■ **Brief**: Go through the entries one line at a time, and gather every line that has the word "outcomes".

Start of Input data

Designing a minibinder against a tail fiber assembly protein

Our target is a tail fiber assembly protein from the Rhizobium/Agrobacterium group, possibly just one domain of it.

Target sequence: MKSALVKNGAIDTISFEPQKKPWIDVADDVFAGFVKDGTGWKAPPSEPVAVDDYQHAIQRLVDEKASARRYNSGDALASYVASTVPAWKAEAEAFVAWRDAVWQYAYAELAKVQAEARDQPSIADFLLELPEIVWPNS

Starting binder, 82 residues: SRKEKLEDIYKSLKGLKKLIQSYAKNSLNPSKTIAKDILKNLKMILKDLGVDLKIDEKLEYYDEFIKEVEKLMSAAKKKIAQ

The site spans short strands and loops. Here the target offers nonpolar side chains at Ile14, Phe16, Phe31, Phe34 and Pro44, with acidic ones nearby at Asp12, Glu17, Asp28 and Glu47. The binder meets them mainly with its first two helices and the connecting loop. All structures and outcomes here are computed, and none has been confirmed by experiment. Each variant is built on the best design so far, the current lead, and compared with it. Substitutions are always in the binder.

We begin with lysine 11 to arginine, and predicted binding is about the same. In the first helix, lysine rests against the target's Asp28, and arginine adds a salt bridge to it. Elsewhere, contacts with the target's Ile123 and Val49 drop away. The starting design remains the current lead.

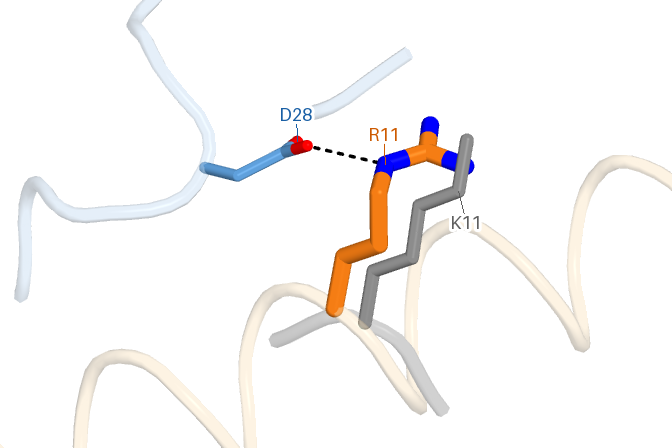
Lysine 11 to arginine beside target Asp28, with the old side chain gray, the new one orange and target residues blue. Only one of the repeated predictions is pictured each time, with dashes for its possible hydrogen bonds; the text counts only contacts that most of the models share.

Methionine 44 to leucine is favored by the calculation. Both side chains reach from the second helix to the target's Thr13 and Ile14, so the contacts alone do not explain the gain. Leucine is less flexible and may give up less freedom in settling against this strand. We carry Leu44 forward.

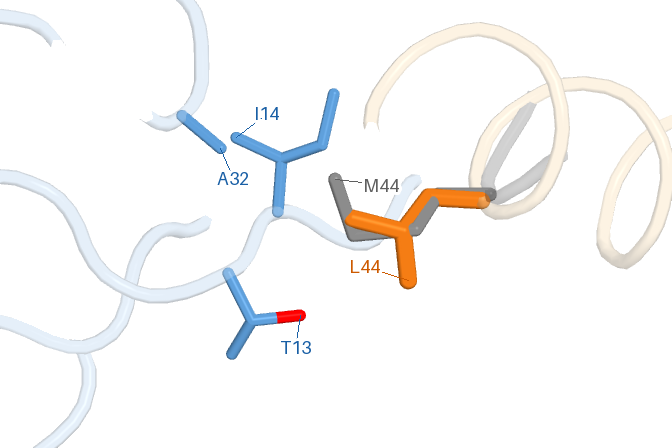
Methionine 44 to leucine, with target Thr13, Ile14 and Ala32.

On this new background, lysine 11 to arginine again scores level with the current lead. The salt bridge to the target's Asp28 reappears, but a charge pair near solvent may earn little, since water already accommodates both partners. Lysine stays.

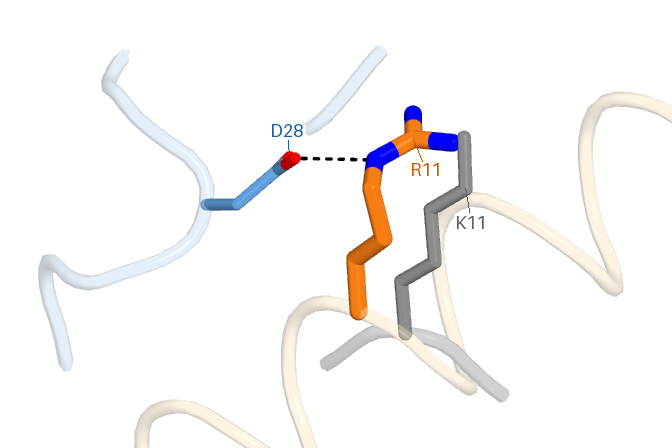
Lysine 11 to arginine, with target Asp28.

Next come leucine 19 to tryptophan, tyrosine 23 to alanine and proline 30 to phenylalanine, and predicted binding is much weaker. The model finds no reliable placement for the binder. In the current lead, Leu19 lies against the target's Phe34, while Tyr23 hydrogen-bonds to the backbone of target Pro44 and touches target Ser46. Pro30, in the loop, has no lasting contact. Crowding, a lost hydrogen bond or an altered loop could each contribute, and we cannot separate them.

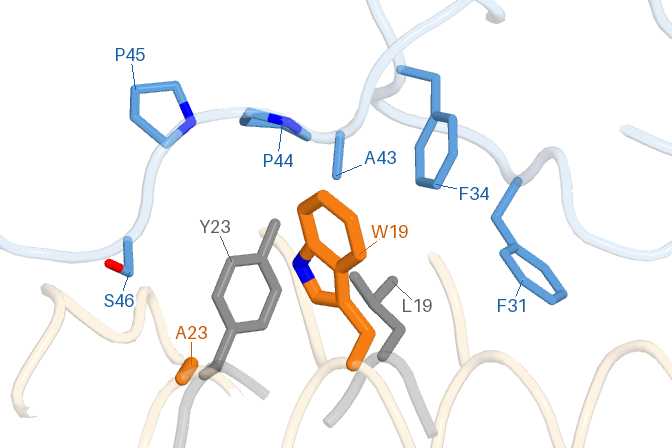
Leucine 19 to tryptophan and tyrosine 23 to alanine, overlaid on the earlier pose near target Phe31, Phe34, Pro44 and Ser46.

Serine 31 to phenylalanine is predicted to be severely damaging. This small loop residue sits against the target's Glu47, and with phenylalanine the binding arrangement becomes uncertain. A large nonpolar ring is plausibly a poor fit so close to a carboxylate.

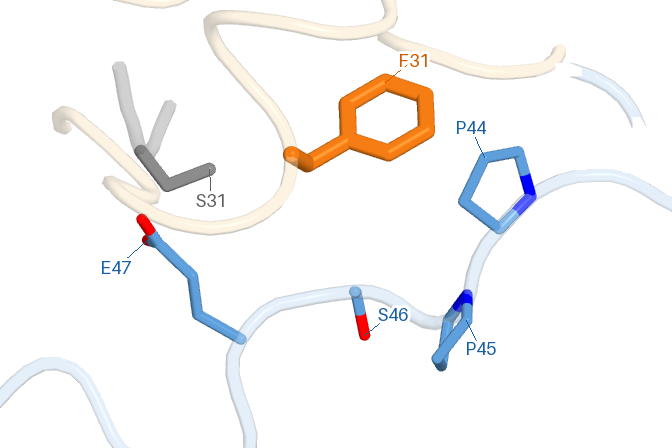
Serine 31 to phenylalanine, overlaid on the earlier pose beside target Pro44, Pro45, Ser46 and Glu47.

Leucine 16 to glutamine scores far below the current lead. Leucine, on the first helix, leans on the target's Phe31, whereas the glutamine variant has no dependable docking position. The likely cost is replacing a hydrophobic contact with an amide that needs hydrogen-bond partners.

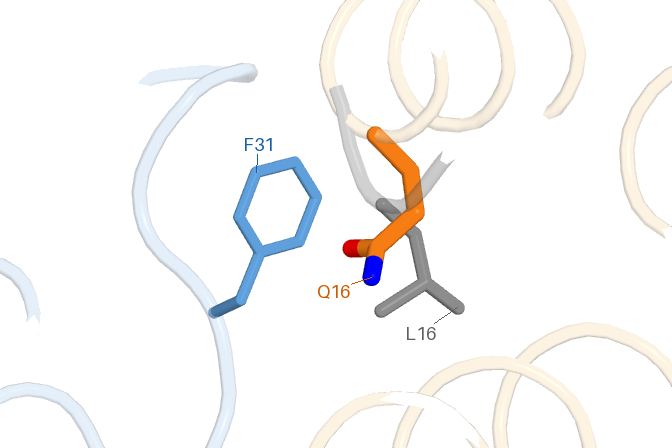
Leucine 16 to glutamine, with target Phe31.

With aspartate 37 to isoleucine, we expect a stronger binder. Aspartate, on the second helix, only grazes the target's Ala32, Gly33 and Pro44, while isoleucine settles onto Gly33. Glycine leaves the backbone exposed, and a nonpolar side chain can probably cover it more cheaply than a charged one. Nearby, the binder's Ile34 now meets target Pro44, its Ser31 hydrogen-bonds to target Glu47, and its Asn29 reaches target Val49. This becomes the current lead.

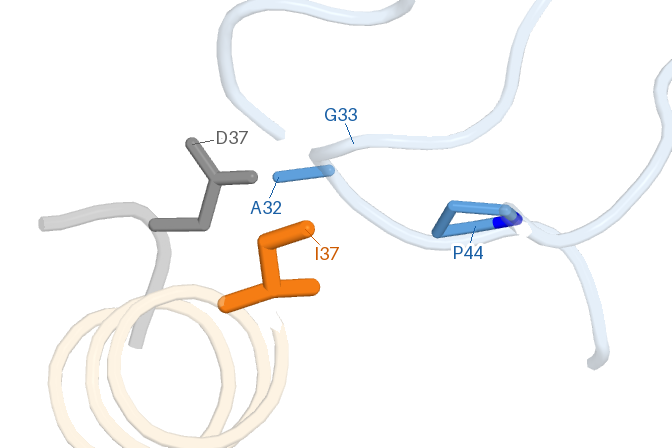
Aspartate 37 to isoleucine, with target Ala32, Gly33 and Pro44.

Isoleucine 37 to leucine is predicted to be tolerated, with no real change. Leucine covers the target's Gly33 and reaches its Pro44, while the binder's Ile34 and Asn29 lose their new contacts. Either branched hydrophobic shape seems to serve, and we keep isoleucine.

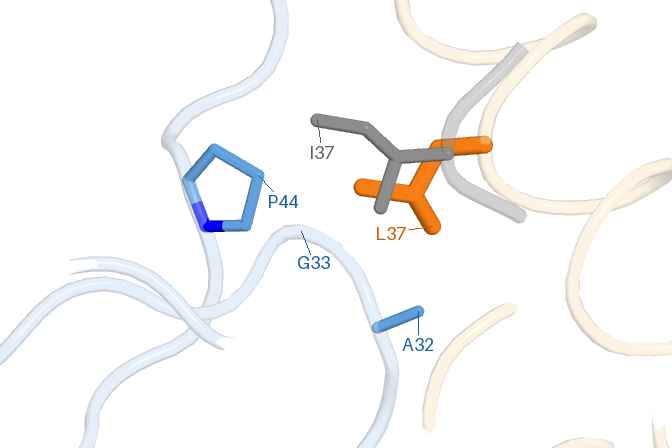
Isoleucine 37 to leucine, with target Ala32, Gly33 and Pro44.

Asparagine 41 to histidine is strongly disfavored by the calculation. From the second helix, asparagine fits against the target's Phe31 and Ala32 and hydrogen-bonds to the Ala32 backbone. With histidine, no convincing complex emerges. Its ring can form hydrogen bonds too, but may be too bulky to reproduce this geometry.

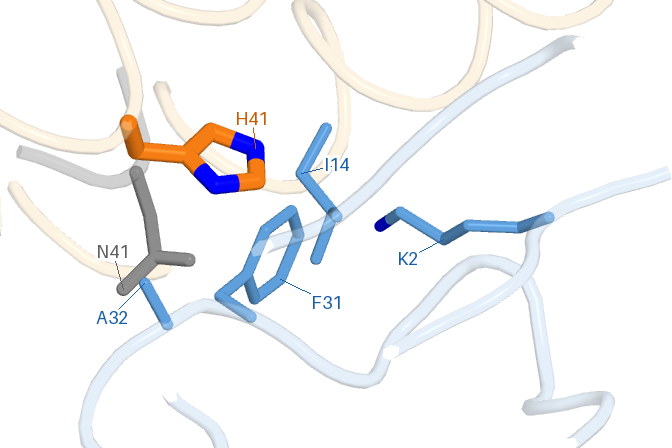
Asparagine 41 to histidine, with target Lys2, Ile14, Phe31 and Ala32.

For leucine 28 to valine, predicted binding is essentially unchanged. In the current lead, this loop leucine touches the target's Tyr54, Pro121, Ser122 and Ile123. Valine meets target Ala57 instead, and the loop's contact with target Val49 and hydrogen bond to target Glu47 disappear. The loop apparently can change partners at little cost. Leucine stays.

End of Input data
Start of Input data

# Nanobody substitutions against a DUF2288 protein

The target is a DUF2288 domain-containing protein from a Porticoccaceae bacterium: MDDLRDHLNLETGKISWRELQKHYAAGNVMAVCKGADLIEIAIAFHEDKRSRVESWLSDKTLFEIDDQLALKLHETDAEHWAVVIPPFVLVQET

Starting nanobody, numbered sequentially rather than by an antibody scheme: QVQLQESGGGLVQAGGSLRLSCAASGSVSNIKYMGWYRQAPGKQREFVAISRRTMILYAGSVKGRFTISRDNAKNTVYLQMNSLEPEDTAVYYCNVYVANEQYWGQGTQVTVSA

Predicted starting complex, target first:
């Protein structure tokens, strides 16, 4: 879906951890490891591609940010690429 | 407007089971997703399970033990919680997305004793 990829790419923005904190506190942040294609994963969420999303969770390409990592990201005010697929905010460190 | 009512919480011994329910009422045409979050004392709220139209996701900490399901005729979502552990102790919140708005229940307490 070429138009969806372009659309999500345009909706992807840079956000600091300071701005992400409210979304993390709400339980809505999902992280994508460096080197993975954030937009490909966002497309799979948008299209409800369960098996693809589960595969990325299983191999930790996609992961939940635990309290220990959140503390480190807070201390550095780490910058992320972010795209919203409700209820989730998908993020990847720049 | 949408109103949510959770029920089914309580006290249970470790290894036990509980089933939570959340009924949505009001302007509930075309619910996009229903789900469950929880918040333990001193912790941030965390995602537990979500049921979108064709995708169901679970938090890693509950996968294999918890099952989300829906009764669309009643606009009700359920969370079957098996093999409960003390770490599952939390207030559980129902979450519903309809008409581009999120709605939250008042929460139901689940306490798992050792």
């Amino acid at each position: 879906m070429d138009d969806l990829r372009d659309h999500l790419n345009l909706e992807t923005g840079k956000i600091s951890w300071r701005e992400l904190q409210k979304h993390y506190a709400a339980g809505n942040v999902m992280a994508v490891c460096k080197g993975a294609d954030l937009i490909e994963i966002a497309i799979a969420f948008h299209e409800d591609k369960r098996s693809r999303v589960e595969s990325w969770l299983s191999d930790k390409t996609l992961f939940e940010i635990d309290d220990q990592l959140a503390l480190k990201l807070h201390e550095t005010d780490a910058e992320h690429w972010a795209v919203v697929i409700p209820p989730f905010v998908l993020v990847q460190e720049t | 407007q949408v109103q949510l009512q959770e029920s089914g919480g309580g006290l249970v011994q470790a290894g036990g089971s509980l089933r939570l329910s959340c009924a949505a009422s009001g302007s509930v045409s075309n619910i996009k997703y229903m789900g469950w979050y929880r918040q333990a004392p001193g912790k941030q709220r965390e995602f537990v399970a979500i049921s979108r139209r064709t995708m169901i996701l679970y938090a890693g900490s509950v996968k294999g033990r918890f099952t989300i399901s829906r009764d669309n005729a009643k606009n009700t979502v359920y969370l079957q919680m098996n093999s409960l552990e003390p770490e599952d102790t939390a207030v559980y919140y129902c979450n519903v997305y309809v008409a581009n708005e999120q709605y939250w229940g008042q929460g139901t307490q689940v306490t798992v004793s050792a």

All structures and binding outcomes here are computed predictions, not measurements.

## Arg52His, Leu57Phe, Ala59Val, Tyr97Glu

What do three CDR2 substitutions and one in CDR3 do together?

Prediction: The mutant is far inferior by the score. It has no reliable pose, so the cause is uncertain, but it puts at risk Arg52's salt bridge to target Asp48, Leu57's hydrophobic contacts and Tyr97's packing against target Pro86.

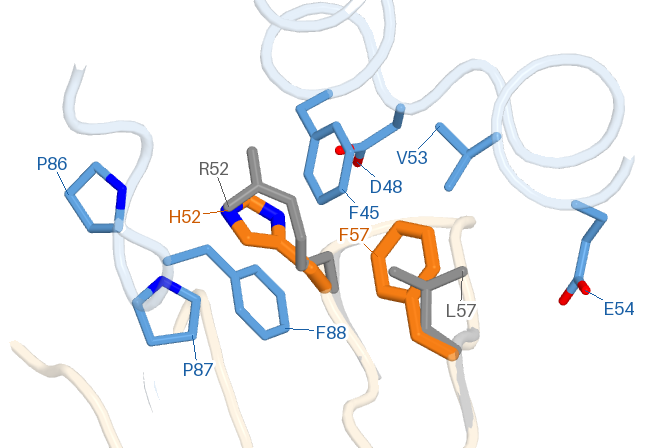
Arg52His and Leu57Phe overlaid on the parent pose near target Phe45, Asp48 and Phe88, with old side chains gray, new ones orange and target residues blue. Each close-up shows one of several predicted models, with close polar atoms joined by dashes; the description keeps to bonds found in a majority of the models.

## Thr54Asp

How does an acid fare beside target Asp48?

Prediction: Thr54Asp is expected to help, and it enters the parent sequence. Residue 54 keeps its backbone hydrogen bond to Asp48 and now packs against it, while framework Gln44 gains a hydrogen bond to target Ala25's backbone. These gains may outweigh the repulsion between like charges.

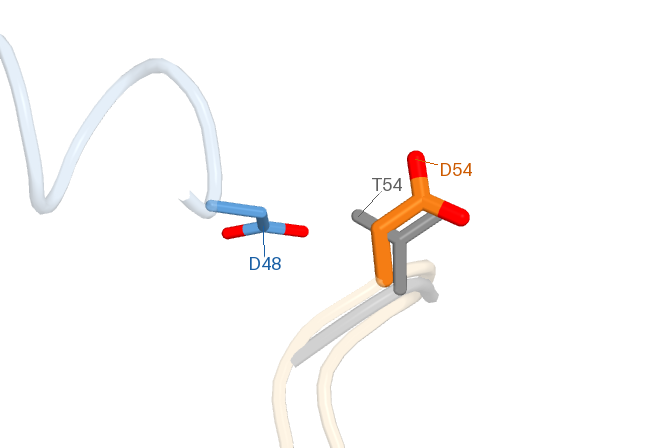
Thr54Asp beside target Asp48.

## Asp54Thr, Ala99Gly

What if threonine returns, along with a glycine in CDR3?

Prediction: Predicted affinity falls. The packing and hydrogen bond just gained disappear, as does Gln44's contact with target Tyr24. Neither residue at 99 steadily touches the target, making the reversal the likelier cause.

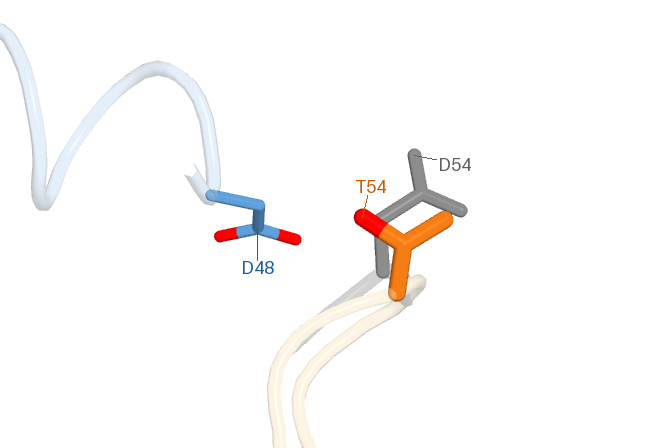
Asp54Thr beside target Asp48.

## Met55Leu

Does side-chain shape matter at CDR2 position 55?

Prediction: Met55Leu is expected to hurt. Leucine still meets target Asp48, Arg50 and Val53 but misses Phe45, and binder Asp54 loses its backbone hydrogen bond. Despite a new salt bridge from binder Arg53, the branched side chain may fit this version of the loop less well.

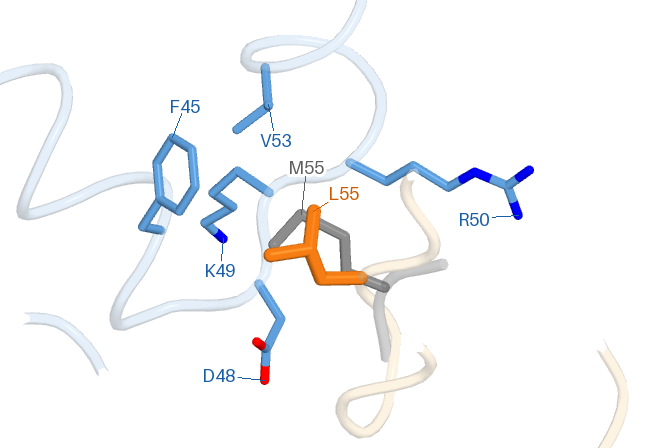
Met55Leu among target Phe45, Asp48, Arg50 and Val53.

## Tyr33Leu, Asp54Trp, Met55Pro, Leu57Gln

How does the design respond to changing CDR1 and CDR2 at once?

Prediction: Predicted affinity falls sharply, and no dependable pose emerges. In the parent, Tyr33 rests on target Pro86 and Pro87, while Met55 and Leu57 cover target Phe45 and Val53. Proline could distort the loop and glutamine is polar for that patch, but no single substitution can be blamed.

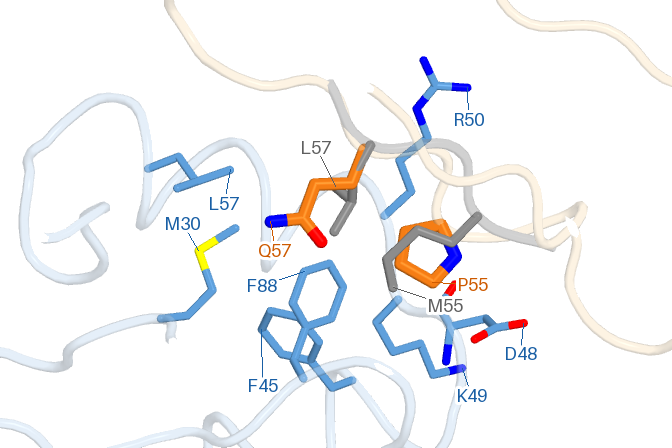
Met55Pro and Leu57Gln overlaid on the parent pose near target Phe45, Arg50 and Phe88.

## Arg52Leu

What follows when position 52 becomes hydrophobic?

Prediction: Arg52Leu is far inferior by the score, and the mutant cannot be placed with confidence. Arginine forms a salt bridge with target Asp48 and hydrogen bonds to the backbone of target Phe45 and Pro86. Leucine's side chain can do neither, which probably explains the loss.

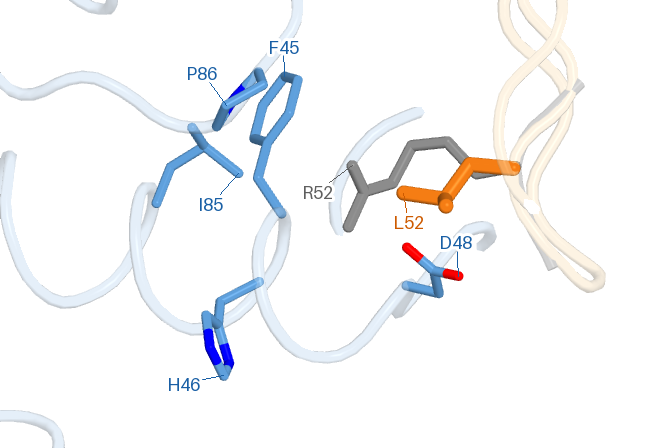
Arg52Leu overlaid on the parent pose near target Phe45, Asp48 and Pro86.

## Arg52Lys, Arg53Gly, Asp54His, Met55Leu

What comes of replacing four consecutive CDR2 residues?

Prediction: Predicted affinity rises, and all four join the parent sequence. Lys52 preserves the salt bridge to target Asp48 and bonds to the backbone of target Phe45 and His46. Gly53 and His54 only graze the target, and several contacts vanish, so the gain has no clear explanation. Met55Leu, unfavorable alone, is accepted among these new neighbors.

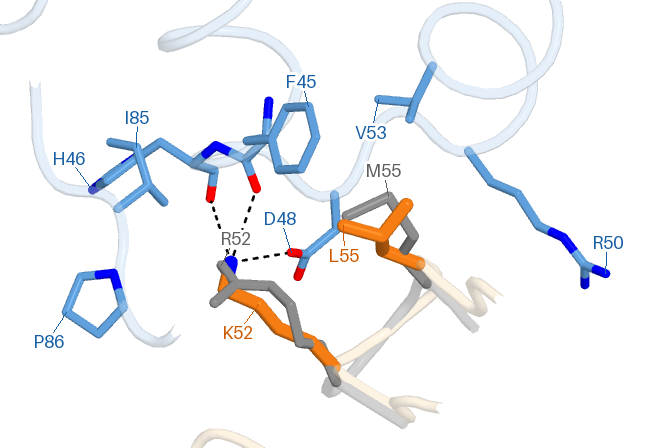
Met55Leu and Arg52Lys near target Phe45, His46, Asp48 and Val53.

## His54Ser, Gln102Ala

End of Input data

■ **Solution for this exercise**:
The site spans short strands and loops. Here the target offers nonpolar side chains at Ile14, Phe16, Phe31, Phe34 and Pro44, with acidic ones nearby at Asp12, Glu17, Asp28 and Glu47. The binder meets them mainly with its first two helices and the connecting loop. All structures and outcomes here are computed, and none has been confirmed by experiment. Each variant is built on the best design so far, the current lead, and compared with it. Substitutions are always in the binder.
All structures and binding outcomes here are computed predictions, not measurements.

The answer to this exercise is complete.